Within a few minutes of the sun coming back, all the animals seemed to go back to normal.

Updated

‘I could have looked at that for another 20 minutes!’

Here’s the Guardian’s story of the eclipse, from our reporters around the country:

After weeks of anticipation, the sight of the moon’s silhouette passing directly in front of the sun, blotting out all but a halo-like solar corona and causing a precipitous drop in temperature, drew whoops and cheers from onlookers gathered in Madras, Oregon.

“First contact!” someone yelled. Horns honked. Eclipse glasses were popped on to faces, all of which turned eastward to the sun.

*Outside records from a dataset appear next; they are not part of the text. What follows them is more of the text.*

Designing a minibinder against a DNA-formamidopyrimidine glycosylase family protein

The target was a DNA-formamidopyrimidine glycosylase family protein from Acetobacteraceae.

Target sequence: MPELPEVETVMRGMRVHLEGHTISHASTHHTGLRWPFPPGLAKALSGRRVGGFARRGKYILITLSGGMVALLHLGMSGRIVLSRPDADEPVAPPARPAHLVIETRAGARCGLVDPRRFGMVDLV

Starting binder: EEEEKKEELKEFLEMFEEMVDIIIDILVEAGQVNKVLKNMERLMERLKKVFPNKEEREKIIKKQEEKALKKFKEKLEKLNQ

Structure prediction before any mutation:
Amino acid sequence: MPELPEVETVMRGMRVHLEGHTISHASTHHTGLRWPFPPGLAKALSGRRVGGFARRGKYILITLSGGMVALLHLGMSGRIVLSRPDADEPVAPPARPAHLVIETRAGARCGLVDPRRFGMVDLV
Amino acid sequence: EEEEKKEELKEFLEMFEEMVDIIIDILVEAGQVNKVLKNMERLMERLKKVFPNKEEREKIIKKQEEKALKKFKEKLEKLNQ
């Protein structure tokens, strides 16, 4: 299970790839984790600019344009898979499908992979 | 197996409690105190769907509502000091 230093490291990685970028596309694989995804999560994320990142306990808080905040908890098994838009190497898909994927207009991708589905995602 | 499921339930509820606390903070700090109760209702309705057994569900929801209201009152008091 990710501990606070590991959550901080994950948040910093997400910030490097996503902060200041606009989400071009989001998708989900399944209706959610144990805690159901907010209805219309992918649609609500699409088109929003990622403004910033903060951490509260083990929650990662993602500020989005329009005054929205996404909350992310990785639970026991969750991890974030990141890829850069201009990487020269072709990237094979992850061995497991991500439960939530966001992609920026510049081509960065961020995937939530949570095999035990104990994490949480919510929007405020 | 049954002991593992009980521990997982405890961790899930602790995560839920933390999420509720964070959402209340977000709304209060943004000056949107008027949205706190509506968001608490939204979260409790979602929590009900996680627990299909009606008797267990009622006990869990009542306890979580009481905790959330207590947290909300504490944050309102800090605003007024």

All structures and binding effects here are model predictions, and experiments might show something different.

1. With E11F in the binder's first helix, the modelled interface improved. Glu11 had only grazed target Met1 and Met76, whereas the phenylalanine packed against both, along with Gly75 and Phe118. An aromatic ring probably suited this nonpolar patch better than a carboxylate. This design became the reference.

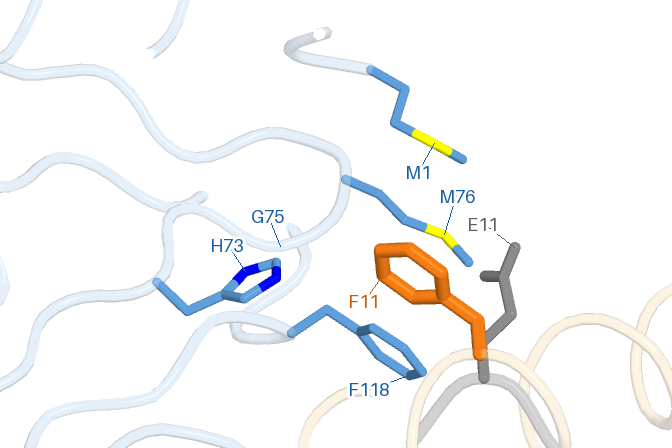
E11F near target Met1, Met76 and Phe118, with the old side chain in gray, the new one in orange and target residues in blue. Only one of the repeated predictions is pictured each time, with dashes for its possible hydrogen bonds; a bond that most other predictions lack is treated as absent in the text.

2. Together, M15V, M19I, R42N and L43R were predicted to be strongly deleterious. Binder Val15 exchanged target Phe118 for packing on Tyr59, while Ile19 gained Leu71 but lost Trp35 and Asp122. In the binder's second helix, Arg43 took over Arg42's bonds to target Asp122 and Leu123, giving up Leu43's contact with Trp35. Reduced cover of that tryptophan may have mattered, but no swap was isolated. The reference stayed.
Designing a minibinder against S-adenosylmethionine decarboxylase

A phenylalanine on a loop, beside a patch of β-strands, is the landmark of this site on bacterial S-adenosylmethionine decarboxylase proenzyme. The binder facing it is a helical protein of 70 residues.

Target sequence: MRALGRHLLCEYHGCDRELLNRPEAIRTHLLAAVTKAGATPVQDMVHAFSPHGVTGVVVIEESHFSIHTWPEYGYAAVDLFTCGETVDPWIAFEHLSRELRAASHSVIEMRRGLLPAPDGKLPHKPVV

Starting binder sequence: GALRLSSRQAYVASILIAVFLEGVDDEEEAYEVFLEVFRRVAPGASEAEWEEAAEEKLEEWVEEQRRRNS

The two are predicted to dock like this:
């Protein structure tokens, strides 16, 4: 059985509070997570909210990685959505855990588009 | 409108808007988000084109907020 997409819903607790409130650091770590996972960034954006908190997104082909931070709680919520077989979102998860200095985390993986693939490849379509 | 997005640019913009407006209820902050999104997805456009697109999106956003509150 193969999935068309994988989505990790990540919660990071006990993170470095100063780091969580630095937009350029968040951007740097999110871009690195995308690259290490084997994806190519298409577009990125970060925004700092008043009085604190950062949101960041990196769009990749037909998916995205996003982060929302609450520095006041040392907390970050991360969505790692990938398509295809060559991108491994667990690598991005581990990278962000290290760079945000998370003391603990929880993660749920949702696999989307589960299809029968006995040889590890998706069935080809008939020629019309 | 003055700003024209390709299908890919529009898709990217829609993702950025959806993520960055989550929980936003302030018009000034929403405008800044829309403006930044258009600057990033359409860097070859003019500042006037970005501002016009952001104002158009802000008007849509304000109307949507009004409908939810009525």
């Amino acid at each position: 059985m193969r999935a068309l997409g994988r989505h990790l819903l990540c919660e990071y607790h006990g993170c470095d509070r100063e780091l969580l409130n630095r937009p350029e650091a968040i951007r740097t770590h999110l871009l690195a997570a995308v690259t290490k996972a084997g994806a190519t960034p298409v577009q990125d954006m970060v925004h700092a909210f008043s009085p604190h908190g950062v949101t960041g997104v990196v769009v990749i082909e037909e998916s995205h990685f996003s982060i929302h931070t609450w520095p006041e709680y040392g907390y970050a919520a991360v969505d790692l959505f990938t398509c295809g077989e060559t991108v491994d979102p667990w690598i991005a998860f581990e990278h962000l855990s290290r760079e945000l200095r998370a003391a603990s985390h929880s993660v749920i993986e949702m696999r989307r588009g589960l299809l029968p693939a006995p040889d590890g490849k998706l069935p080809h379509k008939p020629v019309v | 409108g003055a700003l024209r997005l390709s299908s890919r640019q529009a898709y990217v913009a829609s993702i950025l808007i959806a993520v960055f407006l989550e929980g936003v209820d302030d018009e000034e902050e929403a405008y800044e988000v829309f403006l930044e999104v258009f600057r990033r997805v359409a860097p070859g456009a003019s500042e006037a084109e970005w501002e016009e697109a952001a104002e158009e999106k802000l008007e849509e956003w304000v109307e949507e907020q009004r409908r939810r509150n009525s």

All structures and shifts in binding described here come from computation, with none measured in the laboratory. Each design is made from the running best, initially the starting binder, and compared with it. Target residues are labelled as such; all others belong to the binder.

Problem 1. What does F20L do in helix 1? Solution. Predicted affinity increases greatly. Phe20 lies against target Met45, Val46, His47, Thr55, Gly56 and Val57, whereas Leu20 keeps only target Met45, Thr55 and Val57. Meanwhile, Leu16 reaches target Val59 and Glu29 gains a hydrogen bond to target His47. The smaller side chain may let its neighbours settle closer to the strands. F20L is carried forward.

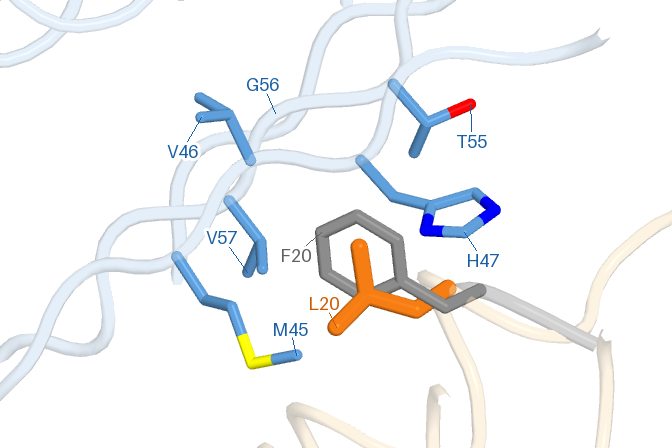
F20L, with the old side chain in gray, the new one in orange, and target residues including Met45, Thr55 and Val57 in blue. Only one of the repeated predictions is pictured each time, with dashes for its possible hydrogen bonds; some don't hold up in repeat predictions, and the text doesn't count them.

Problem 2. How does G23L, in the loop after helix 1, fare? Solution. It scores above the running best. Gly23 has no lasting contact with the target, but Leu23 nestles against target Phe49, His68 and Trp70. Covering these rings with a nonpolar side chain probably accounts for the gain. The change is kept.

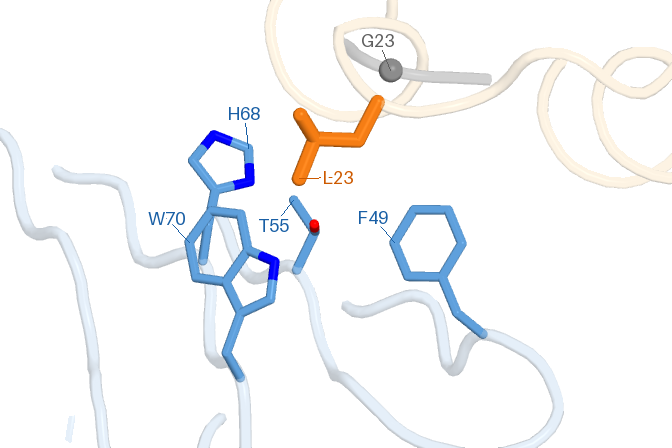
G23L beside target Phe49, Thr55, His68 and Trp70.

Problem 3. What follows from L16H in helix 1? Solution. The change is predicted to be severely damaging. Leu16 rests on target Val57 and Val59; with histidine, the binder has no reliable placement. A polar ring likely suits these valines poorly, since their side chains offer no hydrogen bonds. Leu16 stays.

As the sky grew dark, around 10.16am, the temperature started to drop and eclipse viewers started to shout and cheer. The most common exclamation was: “Oh my God!” A ring of light glimmered around the black moon – the long-awaited corona, finally safe to view with the naked eye.

People watch the eclipse in Madras, Oregon.
People watch the solar eclipse during the Lowell Observatory Solar Eclipse Experience at Madras High School in Madras, Oregon.
Photograph: Jason Redmond/Reuters

Light returned quickly. “Come back, moon!” someone yelled. As onlookers exhaled and shook the tension out of their bodies, someone said: “I could have looked at that for another 20 minutes!”

As quickly as it came, the eclipse receded, as the umbra – the location of the total shadow – bolted across the continent at an average speed of 1,700 miles per hour. When all is said and done the “totality” will have engulfed a strip of the country occupied by 12.2 million people, joined temporarily by millions more who traveled to the 70-mile-wide eclipse path for the spectacle.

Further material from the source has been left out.